As people work through their trauma and addiction, it is important to develop healthy coping mechanisms to replace the unhealthy ones. This can include activities such as exercise, mindfulness practices, journaling, attending 12-Step meetings, developing and maintaining healthy friendships, acknowledging and appropriately expressing one’s feelings, or other creative outlets. It can also include setting boundaries for oneself and developing techniques to avoid “triggering” environments, thoughts, events, and situations.

Building a Support System

Recovery from trauma and sex addiction is a challenging journey taken one day at a time, and having a support system in place can make all the difference. A support system can include friends, family or others battling sex addiction and trauma and are in recovery themselves.
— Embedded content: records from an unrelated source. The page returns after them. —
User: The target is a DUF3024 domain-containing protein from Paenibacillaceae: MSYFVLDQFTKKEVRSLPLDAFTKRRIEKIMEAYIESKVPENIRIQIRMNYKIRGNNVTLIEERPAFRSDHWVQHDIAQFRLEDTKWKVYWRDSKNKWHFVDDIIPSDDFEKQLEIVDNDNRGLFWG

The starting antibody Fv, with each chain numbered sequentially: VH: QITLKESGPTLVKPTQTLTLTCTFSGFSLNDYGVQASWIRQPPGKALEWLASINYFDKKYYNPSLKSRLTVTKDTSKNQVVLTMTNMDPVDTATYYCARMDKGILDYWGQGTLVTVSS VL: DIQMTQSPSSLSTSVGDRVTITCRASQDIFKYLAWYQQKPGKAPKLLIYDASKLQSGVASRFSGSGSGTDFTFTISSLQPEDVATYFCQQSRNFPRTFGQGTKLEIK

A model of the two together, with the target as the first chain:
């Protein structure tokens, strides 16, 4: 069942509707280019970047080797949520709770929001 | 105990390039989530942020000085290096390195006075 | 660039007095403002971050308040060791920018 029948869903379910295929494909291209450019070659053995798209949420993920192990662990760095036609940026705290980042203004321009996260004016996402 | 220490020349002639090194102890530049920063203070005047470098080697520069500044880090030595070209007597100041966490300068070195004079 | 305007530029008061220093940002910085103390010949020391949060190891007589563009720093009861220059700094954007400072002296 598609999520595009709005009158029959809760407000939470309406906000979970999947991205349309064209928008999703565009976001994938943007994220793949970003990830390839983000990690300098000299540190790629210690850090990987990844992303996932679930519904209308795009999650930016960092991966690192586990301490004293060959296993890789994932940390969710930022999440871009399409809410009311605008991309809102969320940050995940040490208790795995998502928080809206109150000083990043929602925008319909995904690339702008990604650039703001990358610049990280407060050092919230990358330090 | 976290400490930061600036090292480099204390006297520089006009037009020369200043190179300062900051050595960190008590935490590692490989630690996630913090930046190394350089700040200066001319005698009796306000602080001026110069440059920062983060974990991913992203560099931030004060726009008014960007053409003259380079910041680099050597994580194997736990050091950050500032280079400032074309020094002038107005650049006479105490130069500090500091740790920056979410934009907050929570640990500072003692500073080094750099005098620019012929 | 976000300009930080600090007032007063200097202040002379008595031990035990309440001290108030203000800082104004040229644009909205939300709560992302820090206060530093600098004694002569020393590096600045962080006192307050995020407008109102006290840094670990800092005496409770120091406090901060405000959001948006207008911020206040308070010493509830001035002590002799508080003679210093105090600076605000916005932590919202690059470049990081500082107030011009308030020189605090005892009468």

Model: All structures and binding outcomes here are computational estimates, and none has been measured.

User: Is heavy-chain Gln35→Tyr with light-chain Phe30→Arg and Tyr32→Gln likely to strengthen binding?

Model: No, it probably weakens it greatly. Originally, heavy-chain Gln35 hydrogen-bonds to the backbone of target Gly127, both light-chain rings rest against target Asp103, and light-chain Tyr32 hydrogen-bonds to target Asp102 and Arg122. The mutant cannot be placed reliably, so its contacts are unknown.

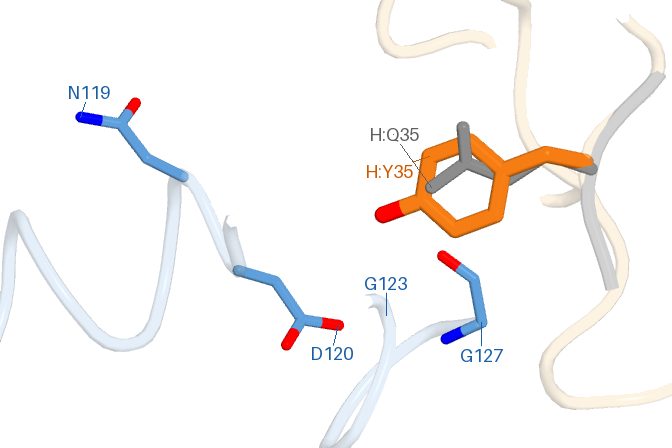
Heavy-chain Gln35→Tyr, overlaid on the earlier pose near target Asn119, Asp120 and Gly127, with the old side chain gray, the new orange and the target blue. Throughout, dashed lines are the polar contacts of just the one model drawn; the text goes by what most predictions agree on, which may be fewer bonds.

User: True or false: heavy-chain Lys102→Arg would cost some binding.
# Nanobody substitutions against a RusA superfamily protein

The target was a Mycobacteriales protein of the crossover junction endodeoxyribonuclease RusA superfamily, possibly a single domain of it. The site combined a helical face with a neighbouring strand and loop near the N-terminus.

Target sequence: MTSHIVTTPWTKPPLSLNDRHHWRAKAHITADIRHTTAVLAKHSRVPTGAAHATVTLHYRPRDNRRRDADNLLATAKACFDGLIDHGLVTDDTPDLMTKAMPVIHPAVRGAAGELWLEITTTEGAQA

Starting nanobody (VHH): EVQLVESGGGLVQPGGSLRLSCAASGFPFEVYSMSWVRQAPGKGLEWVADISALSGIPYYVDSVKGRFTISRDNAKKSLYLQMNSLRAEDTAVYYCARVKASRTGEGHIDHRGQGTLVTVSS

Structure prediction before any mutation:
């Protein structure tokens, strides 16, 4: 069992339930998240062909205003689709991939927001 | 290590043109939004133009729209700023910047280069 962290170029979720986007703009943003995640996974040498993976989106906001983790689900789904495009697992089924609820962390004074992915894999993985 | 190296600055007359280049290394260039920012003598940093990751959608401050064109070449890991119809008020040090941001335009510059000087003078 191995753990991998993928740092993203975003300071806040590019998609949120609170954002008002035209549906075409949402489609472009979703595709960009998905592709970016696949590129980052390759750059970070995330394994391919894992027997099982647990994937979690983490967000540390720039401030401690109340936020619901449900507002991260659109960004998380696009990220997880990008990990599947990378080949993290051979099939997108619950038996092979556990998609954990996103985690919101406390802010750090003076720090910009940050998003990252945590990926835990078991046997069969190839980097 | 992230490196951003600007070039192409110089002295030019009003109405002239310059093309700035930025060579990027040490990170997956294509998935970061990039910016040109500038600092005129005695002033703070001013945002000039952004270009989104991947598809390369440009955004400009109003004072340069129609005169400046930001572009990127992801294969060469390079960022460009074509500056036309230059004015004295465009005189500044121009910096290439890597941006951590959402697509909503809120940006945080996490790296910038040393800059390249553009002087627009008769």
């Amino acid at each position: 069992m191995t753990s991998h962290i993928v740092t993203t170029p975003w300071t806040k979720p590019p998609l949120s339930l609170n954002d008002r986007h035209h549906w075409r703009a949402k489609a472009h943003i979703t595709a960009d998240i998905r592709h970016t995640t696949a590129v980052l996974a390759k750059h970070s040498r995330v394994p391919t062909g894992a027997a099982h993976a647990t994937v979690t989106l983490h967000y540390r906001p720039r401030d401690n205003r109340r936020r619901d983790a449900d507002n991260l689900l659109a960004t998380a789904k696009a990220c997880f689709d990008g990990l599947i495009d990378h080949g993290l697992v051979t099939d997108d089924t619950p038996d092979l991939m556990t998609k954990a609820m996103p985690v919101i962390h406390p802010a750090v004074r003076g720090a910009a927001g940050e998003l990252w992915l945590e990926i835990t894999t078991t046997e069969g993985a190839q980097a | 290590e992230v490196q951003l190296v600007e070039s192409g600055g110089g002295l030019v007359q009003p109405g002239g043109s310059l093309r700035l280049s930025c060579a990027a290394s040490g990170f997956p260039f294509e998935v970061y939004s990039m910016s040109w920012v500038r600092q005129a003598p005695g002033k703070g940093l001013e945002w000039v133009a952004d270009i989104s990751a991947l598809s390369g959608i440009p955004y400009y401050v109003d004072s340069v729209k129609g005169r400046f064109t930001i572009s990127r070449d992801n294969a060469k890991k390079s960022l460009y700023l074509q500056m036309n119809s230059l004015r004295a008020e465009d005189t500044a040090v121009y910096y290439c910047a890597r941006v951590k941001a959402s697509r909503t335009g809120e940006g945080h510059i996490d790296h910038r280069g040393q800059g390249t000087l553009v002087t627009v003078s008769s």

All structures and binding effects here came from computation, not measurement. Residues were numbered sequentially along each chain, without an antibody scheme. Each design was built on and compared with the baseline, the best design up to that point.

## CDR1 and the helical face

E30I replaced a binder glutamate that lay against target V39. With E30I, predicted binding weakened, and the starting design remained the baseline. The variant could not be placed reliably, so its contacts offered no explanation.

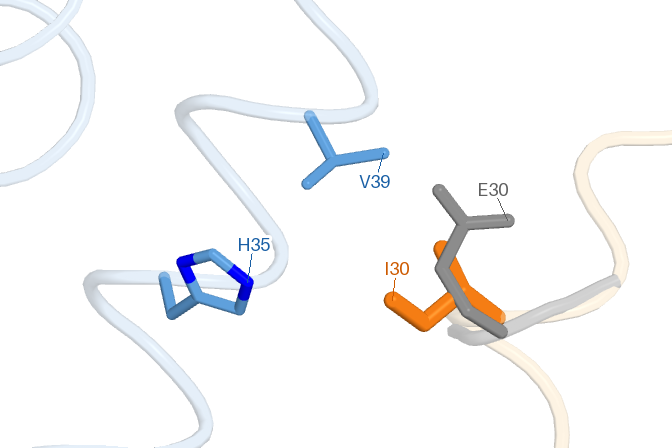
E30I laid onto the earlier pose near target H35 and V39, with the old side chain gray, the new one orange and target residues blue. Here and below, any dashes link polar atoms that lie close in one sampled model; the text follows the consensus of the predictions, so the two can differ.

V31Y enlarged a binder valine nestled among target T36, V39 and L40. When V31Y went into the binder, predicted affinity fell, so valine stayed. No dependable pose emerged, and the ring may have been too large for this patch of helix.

Having a supportive community can provide encouragement, accountability and a sense of belonging. It can show you that you are not alone and that recovery is possible.

Resources, including 12 Step meetings such as Sexaholics Anonymous (SA), Sex and Love Addicts Anonymous (SLAA) and Sex Addicts Anonymous (SAA) are a great starting point when looking for sex addiction support systems.

Recovery Is Possible

By understanding the relationship between trauma and sex addiction, we can respond with more empathy and work towards reducing the stigma around this issue in society.

Although it may feel difficult and overwhelming, sex addiction and trauma recovery is indeed possible.